ACTION ITEM: Please take the lines from the one holding "I27→M beside the target's Y26, Q38 and I133." through the one holding "N38→A beside the target's Y26 and F27." in the data below and copy them exactly.

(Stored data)
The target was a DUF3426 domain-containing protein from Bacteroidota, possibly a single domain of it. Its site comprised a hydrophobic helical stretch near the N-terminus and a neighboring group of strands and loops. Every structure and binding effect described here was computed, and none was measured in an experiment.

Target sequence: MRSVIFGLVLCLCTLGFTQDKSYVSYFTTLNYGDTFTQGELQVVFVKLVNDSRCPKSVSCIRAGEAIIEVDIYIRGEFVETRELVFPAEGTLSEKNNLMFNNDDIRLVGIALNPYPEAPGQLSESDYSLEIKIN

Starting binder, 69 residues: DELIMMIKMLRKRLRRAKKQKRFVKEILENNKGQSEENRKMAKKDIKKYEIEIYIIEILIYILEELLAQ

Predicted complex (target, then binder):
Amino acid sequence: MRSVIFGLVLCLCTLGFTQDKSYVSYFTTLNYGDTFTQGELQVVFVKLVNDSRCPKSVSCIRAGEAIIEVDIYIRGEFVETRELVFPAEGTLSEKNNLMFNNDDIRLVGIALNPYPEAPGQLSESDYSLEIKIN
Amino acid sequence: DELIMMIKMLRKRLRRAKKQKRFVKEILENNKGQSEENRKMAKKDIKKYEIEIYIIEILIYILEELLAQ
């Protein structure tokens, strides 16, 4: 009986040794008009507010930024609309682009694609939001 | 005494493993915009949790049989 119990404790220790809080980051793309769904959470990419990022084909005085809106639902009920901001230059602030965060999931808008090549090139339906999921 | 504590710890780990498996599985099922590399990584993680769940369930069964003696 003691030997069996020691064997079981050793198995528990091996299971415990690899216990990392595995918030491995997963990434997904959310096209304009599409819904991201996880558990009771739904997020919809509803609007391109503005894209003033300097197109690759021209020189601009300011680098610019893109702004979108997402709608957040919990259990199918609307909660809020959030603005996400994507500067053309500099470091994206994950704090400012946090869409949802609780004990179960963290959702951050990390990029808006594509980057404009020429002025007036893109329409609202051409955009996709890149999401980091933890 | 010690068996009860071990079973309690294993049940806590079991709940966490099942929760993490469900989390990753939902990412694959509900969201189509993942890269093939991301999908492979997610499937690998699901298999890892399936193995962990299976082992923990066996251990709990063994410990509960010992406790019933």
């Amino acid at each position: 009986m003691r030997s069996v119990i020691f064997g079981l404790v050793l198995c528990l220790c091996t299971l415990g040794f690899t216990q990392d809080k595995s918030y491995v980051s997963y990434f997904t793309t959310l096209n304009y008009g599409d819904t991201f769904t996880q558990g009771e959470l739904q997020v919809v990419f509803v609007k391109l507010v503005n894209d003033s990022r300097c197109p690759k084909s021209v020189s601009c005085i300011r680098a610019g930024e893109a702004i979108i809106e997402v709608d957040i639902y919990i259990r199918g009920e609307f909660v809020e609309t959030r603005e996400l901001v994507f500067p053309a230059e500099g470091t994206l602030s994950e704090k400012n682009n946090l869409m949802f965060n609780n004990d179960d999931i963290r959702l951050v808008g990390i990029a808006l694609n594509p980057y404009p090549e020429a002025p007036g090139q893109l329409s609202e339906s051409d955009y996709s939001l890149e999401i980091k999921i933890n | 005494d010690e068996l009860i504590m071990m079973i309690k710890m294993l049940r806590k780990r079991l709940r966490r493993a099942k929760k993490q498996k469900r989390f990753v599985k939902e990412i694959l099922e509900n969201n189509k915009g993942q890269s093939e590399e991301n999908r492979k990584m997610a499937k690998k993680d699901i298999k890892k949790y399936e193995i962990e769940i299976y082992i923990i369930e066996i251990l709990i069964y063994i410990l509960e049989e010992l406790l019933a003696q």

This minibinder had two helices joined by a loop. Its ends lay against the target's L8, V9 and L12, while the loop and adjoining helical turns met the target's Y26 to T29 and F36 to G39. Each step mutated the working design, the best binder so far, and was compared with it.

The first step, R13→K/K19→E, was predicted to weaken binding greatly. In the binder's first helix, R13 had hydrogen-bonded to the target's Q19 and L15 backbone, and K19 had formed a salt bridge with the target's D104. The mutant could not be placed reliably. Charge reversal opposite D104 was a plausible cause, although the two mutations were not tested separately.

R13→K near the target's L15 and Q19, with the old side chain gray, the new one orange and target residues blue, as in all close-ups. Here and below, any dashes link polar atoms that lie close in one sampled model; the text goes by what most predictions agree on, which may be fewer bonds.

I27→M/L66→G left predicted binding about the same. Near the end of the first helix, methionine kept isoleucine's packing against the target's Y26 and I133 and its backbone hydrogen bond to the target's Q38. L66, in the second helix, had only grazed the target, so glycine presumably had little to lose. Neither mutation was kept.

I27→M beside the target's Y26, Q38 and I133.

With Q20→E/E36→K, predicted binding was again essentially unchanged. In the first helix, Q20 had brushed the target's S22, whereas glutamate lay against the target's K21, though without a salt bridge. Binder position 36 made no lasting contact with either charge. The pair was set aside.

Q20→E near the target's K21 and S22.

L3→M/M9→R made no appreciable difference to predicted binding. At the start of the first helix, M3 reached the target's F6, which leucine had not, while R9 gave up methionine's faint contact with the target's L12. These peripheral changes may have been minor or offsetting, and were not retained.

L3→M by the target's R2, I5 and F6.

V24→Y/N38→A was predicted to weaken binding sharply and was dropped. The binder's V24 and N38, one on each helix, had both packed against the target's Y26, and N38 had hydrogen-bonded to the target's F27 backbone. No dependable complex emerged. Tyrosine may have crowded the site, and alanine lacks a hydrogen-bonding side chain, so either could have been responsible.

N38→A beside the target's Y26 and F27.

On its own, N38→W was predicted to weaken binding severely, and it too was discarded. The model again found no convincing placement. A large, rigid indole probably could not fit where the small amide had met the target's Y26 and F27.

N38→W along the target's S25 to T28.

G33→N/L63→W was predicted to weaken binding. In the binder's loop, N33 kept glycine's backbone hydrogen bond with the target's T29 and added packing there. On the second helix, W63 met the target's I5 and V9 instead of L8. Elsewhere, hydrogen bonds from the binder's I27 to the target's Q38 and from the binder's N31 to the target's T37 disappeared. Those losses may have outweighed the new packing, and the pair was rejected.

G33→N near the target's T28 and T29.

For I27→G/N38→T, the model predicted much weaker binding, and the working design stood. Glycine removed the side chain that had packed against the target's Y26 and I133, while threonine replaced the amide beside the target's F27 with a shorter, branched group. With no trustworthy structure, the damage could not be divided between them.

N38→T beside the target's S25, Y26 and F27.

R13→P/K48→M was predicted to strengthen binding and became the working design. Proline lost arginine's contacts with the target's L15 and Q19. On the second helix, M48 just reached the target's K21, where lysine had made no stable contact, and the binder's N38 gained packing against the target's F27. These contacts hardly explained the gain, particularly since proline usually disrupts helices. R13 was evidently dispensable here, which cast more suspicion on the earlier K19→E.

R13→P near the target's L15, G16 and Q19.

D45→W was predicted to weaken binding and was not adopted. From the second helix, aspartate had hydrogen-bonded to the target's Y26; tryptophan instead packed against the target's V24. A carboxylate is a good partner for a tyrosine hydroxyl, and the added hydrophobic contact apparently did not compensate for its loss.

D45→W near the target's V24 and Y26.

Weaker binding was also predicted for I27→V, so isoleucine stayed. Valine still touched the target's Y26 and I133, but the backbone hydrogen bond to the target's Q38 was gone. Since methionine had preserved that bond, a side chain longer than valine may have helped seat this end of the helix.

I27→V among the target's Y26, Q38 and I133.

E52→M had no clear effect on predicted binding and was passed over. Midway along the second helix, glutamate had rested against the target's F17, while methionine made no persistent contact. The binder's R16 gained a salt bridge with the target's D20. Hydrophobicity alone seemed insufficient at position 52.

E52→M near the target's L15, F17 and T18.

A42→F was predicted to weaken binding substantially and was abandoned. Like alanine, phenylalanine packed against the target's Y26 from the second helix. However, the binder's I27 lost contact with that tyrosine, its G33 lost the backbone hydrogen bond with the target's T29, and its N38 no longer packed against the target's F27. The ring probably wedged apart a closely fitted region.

==

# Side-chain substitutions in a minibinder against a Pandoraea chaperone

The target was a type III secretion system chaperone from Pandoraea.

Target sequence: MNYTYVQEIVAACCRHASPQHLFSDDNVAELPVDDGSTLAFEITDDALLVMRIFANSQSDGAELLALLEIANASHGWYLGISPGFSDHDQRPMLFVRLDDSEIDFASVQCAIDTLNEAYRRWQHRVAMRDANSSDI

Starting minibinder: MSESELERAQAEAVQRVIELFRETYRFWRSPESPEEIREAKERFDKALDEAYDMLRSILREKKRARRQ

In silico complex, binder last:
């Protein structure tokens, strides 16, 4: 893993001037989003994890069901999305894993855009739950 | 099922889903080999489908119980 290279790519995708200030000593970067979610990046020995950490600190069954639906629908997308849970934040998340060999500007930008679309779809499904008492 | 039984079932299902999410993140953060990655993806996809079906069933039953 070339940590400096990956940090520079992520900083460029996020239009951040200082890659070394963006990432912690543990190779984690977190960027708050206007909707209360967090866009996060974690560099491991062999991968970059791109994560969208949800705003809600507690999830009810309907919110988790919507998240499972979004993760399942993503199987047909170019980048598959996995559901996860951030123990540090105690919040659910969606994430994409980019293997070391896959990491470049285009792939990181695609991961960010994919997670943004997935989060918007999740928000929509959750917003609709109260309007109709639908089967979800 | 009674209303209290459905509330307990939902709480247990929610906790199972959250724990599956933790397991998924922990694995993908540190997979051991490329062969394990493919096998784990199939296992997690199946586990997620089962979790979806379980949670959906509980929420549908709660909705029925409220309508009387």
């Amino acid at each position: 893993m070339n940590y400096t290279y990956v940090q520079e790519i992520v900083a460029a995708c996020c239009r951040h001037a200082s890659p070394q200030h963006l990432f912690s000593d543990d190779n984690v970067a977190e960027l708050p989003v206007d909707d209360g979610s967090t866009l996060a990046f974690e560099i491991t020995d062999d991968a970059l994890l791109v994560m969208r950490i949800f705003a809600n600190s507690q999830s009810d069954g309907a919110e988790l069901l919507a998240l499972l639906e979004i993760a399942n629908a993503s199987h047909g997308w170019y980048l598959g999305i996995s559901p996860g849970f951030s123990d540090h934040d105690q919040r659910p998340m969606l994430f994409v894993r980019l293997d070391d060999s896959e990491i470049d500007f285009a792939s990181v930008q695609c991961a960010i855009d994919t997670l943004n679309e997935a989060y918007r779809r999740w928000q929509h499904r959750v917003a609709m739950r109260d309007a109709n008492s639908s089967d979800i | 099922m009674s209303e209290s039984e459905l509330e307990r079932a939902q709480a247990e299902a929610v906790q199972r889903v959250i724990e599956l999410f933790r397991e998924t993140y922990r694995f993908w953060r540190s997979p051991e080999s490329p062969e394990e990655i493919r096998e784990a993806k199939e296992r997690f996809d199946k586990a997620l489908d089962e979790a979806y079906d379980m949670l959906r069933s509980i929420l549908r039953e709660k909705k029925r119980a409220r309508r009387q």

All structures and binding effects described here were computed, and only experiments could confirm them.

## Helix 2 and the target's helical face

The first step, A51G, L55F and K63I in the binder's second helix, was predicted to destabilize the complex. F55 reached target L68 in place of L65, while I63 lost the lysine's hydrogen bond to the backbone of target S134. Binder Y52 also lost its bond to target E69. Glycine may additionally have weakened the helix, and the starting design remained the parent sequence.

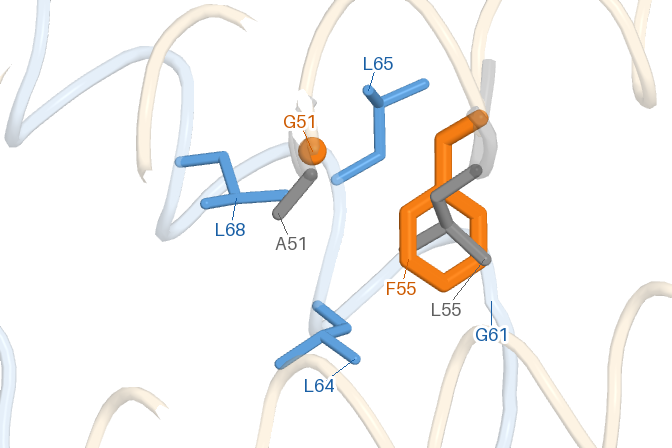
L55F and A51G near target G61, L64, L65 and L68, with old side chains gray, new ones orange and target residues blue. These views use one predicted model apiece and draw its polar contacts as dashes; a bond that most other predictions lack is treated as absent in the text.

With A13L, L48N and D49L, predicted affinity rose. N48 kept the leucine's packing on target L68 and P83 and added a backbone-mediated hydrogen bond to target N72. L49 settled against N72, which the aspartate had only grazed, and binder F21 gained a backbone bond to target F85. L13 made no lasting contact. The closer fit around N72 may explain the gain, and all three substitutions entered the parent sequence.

RESPONSE BELOW:
I27→M beside the target's Y26, Q38 and I133.

With Q20→E/E36→K, predicted binding was again essentially unchanged. In the first helix, Q20 had brushed the target's S22, whereas glutamate lay against the target's K21, though without a salt bridge. Binder position 36 made no lasting contact with either charge. The pair was set aside.

Q20→E near the target's K21 and S22.

L3→M/M9→R made no appreciable difference to predicted binding. At the start of the first helix, M3 reached the target's F6, which leucine had not, while R9 gave up methionine's faint contact with the target's L12. These peripheral changes may have been minor or offsetting, and were not retained.

L3→M by the target's R2, I5 and F6.

V24→Y/N38→A was predicted to weaken binding sharply and was dropped. The binder's V24 and N38, one on each helix, had both packed against the target's Y26, and N38 had hydrogen-bonded to the target's F27 backbone. No dependable complex emerged. Tyrosine may have crowded the site, and alanine lacks a hydrogen-bonding side chain, so either could have been responsible.

N38→A beside the target's Y26 and F27.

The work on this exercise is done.